YOUR OBJECTIVE -
Omitting the pictures, output all of the records precisely as written.
-------- RECORDS FOR THE EXERCISE --------
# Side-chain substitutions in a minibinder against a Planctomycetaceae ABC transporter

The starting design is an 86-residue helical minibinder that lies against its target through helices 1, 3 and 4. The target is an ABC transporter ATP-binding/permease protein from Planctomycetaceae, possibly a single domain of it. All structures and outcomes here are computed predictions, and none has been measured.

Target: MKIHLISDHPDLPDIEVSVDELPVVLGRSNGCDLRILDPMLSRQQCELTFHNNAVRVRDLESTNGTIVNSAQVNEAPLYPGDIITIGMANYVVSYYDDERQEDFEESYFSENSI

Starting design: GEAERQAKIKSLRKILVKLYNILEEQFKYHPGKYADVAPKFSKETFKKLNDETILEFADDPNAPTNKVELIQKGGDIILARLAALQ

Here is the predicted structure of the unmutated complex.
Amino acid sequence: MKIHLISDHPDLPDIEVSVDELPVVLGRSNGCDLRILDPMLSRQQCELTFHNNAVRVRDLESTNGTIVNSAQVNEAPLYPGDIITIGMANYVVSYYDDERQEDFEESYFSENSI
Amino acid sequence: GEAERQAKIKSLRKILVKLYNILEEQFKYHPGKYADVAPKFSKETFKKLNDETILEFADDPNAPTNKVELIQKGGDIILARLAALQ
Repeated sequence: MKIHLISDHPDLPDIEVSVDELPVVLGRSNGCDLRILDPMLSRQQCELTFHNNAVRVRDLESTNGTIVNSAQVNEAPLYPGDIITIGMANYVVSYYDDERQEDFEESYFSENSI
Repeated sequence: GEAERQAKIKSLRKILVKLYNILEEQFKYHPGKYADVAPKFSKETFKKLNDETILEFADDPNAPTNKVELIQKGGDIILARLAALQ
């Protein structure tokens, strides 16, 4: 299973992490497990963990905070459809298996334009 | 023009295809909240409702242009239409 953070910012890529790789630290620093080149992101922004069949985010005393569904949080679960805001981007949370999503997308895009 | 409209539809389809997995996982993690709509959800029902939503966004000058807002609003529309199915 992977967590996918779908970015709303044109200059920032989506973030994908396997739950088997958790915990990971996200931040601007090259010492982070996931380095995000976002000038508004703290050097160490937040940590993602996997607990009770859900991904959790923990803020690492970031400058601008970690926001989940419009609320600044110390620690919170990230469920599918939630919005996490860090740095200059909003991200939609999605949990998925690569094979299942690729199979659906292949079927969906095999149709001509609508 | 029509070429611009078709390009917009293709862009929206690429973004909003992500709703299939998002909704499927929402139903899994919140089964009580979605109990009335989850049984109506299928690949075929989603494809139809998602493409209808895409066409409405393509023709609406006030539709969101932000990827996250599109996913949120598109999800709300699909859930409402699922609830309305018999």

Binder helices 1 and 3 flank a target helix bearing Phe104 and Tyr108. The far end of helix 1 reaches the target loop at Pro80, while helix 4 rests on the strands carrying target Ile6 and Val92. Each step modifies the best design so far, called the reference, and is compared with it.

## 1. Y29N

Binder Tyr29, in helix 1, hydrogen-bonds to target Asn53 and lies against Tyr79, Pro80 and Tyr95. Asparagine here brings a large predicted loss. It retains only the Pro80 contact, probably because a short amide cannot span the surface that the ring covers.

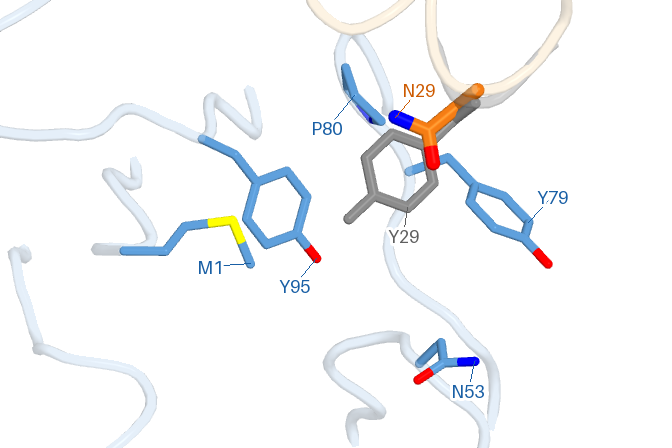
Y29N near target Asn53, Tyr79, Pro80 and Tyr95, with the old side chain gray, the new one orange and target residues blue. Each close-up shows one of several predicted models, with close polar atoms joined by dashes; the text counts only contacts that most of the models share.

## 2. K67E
--------
ANSWER TO THIS TASK -
# Side-chain substitutions in a minibinder against a Planctomycetaceae ABC transporter

The starting design is an 86-residue helical minibinder that lies against its target through helices 1, 3 and 4. The target is an ABC transporter ATP-binding/permease protein from Planctomycetaceae, possibly a single domain of it. All structures and outcomes here are computed predictions, and none has been measured.

Target: MKIHLISDHPDLPDIEVSVDELPVVLGRSNGCDLRILDPMLSRQQCELTFHNNAVRVRDLESTNGTIVNSAQVNEAPLYPGDIITIGMANYVVSYYDDERQEDFEESYFSENSI

Starting design: GEAERQAKIKSLRKILVKLYNILEEQFKYHPGKYADVAPKFSKETFKKLNDETILEFADDPNAPTNKVELIQKGGDIILARLAALQ

Here is the predicted structure of the unmutated complex.
Amino acid sequence: MKIHLISDHPDLPDIEVSVDELPVVLGRSNGCDLRILDPMLSRQQCELTFHNNAVRVRDLESTNGTIVNSAQVNEAPLYPGDIITIGMANYVVSYYDDERQEDFEESYFSENSI
Amino acid sequence: GEAERQAKIKSLRKILVKLYNILEEQFKYHPGKYADVAPKFSKETFKKLNDETILEFADDPNAPTNKVELIQKGGDIILARLAALQ
Repeated sequence: MKIHLISDHPDLPDIEVSVDELPVVLGRSNGCDLRILDPMLSRQQCELTFHNNAVRVRDLESTNGTIVNSAQVNEAPLYPGDIITIGMANYVVSYYDDERQEDFEESYFSENSI
Repeated sequence: GEAERQAKIKSLRKILVKLYNILEEQFKYHPGKYADVAPKFSKETFKKLNDETILEFADDPNAPTNKVELIQKGGDIILARLAALQ
């Protein structure tokens, strides 16, 4: 299973992490497990963990905070459809298996334009 | 023009295809909240409702242009239409 953070910012890529790789630290620093080149992101922004069949985010005393569904949080679960805001981007949370999503997308895009 | 409209539809389809997995996982993690709509959800029902939503966004000058807002609003529309199915 992977967590996918779908970015709303044109200059920032989506973030994908396997739950088997958790915990990971996200931040601007090259010492982070996931380095995000976002000038508004703290050097160490937040940590993602996997607990009770859900991904959790923990803020690492970031400058601008970690926001989940419009609320600044110390620690919170990230469920599918939630919005996490860090740095200059909003991200939609999605949990998925690569094979299942690729199979659906292949079927969906095999149709001509609508 | 029509070429611009078709390009917009293709862009929206690429973004909003992500709703299939998002909704499927929402139903899994919140089964009580979605109990009335989850049984109506299928690949075929989603494809139809998602493409209808895409066409409405393509023709609406006030539709969101932000990827996250599109996913949120598109999800709300699909859930409402699922609830309305018999």

Binder helices 1 and 3 flank a target helix bearing Phe104 and Tyr108. The far end of helix 1 reaches the target loop at Pro80, while helix 4 rests on the strands carrying target Ile6 and Val92. Each step modifies the best design so far, called the reference, and is compared with it.

## 1. Y29N

Binder Tyr29, in helix 1, hydrogen-bonds to target Asn53 and lies against Tyr79, Pro80 and Tyr95. Asparagine here brings a large predicted loss. It retains only the Pro80 contact, probably because a short amide cannot span the surface that the ring covers.

Y29N near target Asn53, Tyr79, Pro80 and Tyr95, with the old side chain gray, the new one orange and target residues blue. Each close-up shows one of several predicted models, with close polar atoms joined by dashes; the text counts only contacts that most of the models share.

## 2. K67E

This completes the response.